:: What to work on ::
Could you write out, exactly as they stand, only the lines in the listing below from the line with "Student: What happens" to the line with "Student: And Asp16Ala", both ends included, without the pictures?

BEGIN Extracted entries

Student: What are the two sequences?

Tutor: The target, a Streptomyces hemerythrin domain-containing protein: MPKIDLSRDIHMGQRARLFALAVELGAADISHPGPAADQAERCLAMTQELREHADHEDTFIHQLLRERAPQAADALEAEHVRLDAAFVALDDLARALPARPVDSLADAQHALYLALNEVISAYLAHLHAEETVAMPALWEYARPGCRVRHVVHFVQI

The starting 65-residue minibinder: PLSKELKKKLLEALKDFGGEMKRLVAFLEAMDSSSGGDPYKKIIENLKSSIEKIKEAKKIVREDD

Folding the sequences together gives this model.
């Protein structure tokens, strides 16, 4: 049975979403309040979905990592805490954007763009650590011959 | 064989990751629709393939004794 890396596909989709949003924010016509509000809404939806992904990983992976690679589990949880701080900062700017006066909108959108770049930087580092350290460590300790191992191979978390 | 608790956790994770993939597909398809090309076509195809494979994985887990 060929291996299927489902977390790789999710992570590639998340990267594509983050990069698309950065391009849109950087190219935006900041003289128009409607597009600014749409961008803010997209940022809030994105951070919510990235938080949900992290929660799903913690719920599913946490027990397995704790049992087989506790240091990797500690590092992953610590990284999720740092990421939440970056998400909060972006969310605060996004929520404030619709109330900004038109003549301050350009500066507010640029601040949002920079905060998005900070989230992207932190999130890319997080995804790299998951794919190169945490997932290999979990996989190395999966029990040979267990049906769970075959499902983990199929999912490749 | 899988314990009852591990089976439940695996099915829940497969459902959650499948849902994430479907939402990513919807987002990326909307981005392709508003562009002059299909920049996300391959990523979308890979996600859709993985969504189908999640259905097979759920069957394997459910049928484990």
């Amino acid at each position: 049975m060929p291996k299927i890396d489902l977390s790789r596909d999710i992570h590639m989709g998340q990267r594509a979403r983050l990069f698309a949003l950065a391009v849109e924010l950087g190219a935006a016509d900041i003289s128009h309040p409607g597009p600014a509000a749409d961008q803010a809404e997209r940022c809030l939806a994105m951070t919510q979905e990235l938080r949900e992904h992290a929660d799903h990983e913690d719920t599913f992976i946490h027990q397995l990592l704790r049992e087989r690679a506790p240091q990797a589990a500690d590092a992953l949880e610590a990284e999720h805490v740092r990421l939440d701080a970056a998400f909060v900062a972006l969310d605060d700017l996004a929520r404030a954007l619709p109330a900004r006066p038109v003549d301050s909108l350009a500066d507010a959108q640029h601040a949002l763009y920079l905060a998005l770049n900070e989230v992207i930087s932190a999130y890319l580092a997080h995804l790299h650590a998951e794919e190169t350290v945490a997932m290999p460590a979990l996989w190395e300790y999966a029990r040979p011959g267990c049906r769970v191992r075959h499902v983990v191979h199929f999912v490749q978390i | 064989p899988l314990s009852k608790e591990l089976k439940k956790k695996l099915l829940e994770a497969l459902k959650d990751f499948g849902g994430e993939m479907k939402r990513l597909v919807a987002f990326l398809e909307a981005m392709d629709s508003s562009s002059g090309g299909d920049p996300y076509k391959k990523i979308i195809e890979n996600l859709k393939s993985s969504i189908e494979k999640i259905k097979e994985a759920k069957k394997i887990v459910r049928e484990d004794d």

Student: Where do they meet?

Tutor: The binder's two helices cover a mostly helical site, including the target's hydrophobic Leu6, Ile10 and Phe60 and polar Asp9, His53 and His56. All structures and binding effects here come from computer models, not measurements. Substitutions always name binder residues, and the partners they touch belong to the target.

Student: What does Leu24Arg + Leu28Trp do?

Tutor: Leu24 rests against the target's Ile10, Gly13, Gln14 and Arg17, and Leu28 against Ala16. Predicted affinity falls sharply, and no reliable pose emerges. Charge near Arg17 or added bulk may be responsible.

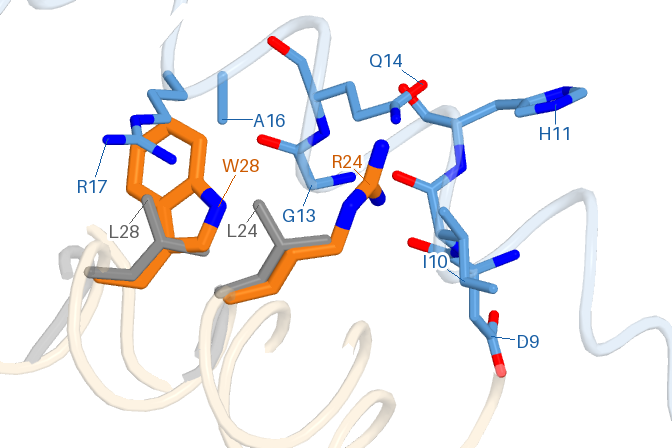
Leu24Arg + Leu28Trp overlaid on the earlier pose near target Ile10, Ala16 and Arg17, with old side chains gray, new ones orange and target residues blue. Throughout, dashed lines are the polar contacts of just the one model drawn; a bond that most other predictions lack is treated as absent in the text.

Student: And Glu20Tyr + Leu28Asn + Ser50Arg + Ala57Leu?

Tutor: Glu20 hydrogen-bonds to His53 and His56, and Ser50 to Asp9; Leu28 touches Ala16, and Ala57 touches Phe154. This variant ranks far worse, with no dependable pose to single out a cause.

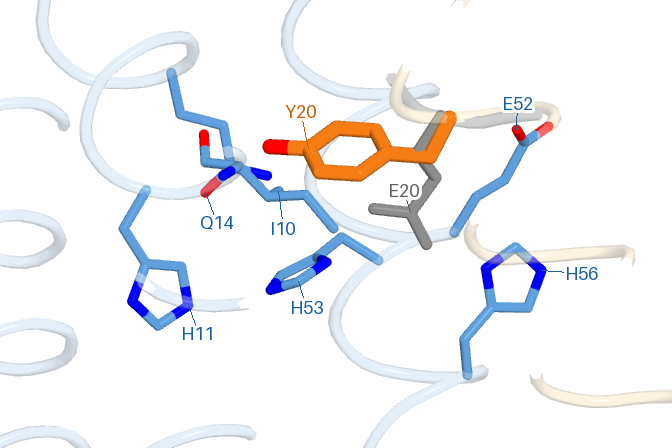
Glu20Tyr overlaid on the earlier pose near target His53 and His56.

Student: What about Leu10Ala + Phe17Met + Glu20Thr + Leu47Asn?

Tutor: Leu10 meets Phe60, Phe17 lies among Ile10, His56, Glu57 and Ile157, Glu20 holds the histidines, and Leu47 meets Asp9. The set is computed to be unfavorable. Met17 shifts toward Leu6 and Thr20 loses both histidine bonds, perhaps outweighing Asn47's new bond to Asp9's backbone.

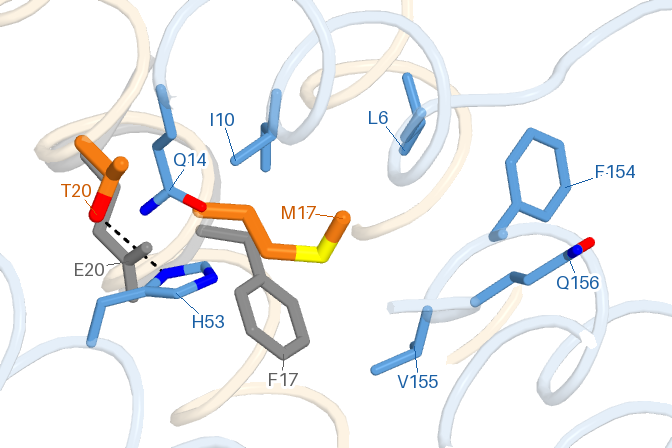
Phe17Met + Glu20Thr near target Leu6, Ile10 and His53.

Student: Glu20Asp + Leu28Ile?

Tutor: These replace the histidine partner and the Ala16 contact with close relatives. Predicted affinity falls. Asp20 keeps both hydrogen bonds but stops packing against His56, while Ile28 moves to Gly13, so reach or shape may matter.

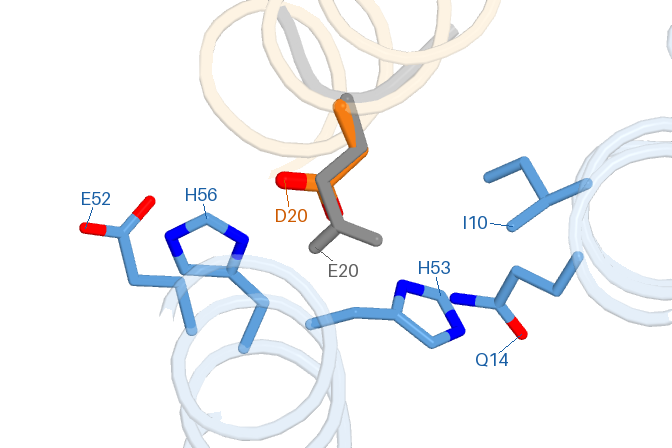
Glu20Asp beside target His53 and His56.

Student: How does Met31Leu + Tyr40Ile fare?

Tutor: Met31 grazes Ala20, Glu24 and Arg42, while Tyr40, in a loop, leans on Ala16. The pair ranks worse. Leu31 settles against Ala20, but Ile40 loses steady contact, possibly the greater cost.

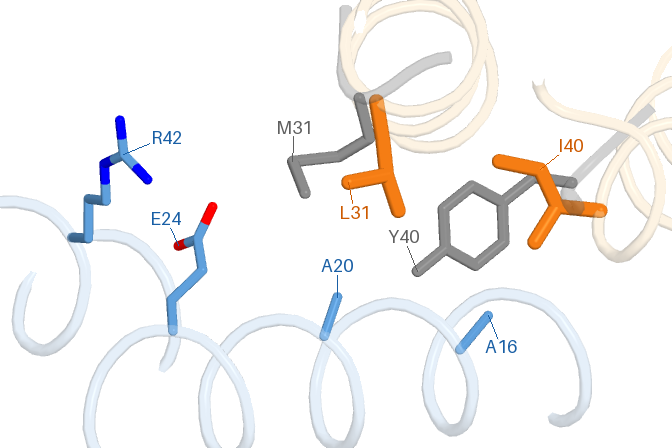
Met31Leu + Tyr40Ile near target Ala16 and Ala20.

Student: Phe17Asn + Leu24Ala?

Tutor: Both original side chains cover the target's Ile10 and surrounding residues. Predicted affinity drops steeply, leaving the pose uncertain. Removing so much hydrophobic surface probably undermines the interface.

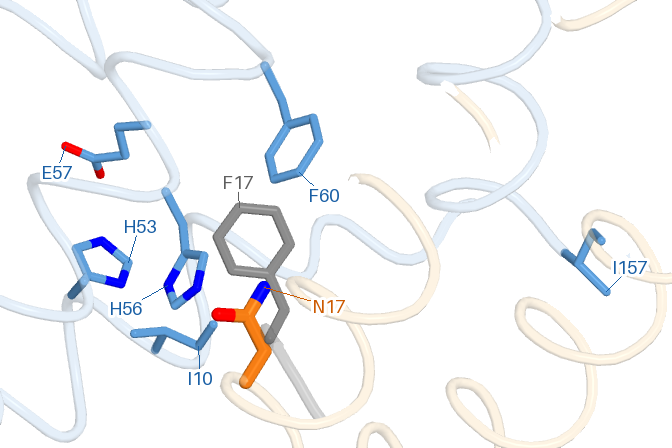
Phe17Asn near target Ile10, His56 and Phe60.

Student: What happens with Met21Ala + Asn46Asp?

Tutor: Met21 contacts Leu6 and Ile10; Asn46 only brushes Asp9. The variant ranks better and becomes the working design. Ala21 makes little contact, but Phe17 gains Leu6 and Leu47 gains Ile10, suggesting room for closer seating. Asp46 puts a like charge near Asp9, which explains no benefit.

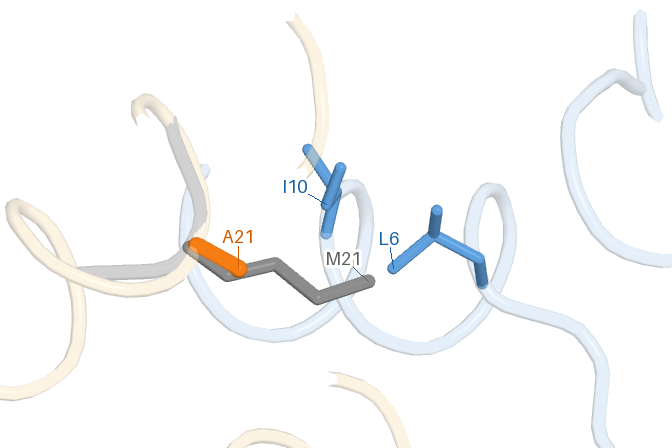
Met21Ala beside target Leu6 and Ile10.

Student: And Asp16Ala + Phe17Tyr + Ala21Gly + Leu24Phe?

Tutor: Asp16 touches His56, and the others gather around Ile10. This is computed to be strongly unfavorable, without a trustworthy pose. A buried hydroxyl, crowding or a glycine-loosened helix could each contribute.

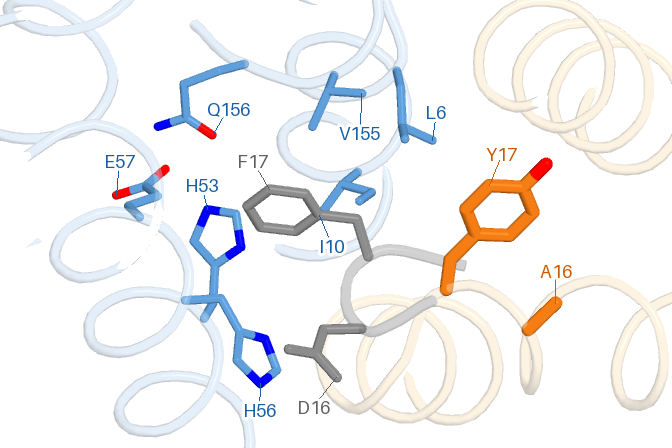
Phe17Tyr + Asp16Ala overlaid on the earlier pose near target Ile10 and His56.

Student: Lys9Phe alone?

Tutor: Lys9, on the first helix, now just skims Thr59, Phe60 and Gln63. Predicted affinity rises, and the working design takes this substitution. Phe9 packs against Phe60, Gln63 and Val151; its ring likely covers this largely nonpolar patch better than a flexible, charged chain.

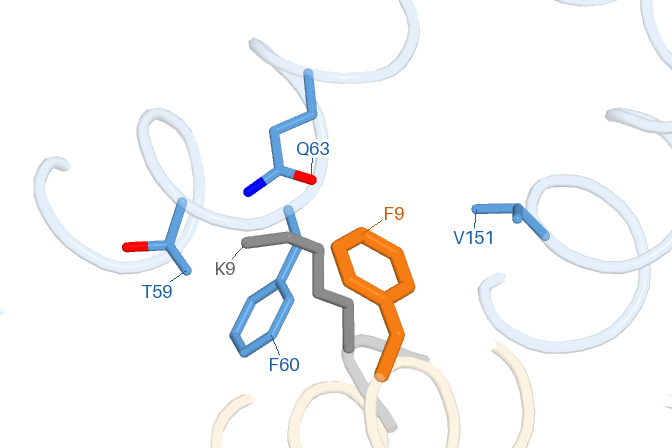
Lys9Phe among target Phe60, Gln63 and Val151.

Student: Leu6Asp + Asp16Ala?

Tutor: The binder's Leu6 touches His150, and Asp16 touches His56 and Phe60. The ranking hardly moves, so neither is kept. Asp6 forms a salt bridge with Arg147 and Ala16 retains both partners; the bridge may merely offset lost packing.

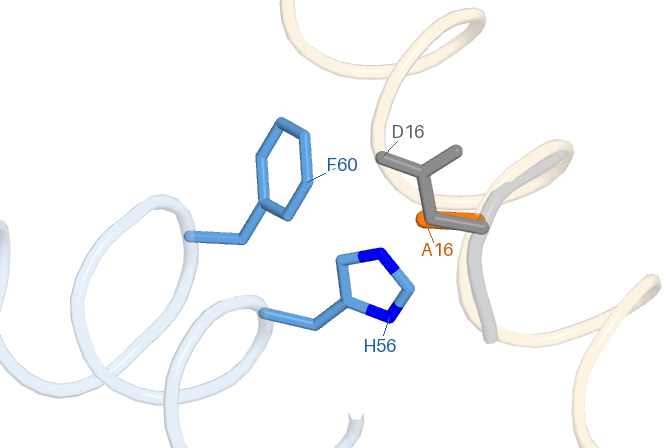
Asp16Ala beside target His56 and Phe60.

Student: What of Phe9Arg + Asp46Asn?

END Extracted entries
BEGIN Extracted entries

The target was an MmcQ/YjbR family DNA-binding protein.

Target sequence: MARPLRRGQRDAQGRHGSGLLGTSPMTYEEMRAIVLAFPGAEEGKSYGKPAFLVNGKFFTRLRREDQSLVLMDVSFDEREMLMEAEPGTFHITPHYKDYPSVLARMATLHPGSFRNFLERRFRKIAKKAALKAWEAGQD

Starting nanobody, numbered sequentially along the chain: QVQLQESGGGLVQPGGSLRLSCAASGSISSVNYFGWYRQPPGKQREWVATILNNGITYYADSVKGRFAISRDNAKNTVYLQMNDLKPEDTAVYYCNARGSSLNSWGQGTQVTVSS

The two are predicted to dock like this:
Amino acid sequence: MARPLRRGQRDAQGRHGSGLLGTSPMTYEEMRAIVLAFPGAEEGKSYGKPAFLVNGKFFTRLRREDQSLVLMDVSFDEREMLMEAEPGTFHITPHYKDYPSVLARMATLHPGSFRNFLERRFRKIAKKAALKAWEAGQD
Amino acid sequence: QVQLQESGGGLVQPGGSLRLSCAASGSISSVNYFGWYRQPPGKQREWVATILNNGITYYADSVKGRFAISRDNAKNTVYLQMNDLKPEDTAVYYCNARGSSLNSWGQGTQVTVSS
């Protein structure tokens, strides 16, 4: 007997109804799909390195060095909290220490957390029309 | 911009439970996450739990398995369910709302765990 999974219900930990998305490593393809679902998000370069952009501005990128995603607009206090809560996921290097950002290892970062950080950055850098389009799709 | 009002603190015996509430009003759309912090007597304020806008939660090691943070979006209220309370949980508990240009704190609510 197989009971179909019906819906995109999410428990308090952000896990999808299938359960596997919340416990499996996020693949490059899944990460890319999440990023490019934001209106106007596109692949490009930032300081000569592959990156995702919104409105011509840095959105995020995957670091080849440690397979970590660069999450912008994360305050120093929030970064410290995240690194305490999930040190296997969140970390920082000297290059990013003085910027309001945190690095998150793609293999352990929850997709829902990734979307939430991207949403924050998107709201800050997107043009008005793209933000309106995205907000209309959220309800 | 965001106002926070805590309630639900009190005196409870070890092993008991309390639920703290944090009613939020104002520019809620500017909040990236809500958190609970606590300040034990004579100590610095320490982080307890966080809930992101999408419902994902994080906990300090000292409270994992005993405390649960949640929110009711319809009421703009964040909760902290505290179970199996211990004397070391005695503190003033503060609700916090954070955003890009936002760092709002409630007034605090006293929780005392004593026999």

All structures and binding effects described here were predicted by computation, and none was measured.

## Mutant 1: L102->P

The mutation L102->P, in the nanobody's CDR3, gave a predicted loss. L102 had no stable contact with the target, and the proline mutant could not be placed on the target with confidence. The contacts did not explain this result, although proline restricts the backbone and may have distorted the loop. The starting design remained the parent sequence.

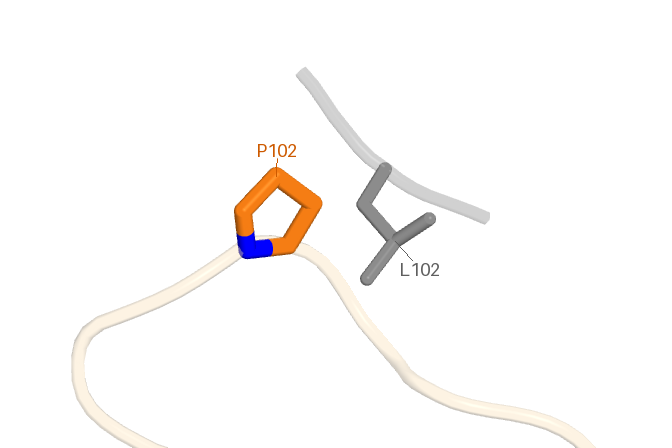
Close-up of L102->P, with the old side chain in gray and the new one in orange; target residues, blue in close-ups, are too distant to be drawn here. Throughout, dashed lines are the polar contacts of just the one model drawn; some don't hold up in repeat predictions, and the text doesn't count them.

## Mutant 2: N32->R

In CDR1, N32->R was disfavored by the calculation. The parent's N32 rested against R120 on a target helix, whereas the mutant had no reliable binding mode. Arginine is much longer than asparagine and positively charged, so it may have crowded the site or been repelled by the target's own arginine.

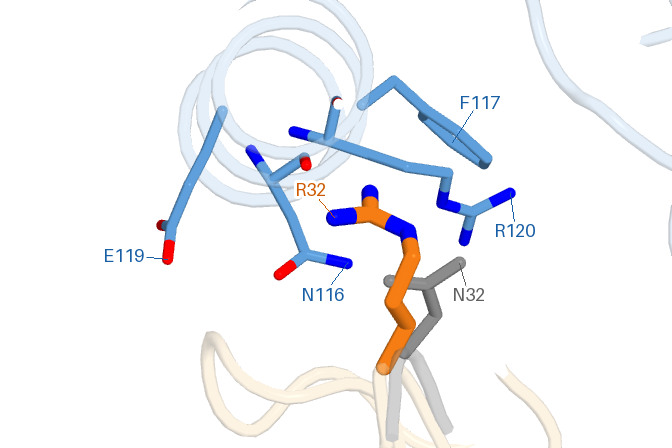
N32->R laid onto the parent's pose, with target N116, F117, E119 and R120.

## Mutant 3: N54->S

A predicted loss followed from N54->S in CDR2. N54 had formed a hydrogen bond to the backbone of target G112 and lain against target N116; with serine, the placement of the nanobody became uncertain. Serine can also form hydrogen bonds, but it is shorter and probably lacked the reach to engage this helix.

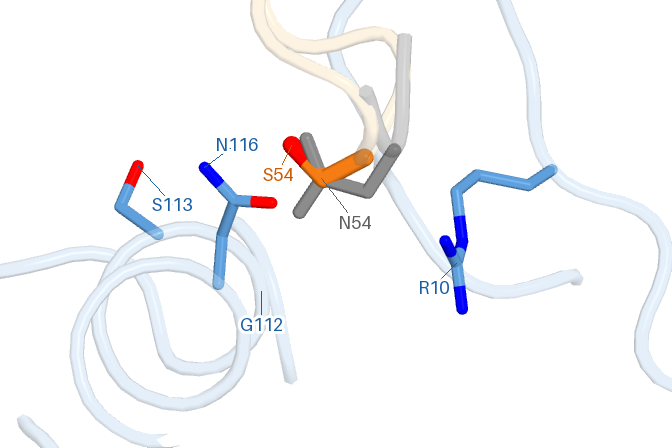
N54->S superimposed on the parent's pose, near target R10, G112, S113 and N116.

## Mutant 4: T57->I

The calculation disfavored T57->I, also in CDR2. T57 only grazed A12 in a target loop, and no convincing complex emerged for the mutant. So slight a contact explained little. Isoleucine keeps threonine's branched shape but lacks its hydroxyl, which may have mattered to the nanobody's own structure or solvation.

END Extracted entries
BEGIN Extracted entries

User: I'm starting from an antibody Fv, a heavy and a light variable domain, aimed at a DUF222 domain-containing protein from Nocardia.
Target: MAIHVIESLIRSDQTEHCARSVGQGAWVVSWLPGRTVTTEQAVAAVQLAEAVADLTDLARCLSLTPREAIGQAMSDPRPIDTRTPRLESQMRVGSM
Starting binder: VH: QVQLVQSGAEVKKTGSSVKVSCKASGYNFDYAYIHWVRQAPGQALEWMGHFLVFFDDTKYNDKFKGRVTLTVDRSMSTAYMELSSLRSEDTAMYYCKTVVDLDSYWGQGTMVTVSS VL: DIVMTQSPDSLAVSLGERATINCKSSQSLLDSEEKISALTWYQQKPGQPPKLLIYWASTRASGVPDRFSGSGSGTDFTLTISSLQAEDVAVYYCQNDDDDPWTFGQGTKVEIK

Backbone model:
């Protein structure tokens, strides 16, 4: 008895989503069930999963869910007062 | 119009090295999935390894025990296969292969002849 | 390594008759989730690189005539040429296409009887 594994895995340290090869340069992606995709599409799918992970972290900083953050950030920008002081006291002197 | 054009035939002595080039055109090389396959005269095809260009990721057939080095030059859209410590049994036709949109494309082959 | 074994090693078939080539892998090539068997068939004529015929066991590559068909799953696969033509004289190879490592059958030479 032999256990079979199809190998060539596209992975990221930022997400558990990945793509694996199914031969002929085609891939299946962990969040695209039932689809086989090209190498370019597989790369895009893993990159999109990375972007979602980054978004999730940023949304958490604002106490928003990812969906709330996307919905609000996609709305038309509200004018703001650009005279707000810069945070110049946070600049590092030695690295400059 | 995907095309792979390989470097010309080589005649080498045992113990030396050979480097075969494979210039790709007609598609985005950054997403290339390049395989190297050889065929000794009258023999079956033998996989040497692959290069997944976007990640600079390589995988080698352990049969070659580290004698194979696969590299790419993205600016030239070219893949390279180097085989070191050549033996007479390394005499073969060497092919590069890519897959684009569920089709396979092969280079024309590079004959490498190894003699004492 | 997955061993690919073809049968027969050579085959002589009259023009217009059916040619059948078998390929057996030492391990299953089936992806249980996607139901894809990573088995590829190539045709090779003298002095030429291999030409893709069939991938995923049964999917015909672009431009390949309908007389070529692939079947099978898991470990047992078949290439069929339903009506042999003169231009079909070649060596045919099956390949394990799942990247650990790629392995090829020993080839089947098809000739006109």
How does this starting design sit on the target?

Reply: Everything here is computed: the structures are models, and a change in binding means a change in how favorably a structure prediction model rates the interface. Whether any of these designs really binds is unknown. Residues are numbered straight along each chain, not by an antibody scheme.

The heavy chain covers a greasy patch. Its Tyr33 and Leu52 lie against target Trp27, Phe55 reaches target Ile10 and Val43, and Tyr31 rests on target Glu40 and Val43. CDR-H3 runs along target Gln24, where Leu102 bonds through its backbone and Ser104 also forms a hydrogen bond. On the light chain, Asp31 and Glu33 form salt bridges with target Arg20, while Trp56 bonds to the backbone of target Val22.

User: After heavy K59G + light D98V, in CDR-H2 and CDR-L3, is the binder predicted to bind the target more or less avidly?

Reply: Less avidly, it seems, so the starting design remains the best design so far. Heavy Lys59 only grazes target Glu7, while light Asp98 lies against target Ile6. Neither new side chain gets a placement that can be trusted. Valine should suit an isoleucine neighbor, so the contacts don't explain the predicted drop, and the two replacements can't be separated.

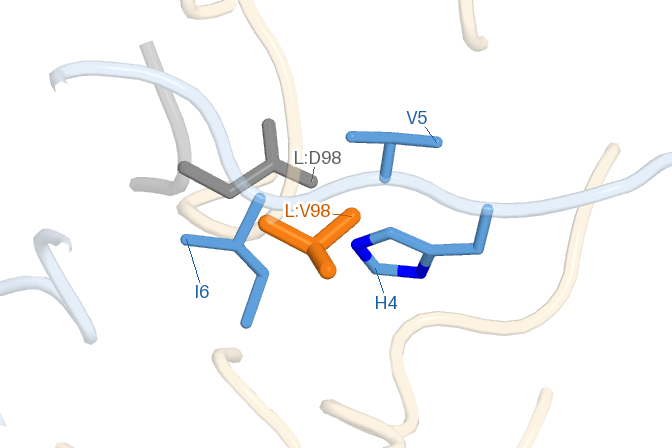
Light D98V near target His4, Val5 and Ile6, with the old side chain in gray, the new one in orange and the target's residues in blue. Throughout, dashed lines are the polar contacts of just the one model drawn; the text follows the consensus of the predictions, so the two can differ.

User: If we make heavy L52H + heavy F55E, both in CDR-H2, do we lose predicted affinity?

END Extracted entries

:: Solution for this task ::
Student: What happens with Met21Ala + Asn46Asp?

Tutor: Met21 contacts Leu6 and Ile10; Asn46 only brushes Asp9. The variant ranks better and becomes the working design. Ala21 makes little contact, but Phe17 gains Leu6 and Leu47 gains Ile10, suggesting room for closer seating. Asp46 puts a like charge near Asp9, which explains no benefit.

Met21Ala beside target Leu6 and Ile10.

Student: And Asp16Ala + Phe17Tyr + Ala21Gly + Leu24Phe?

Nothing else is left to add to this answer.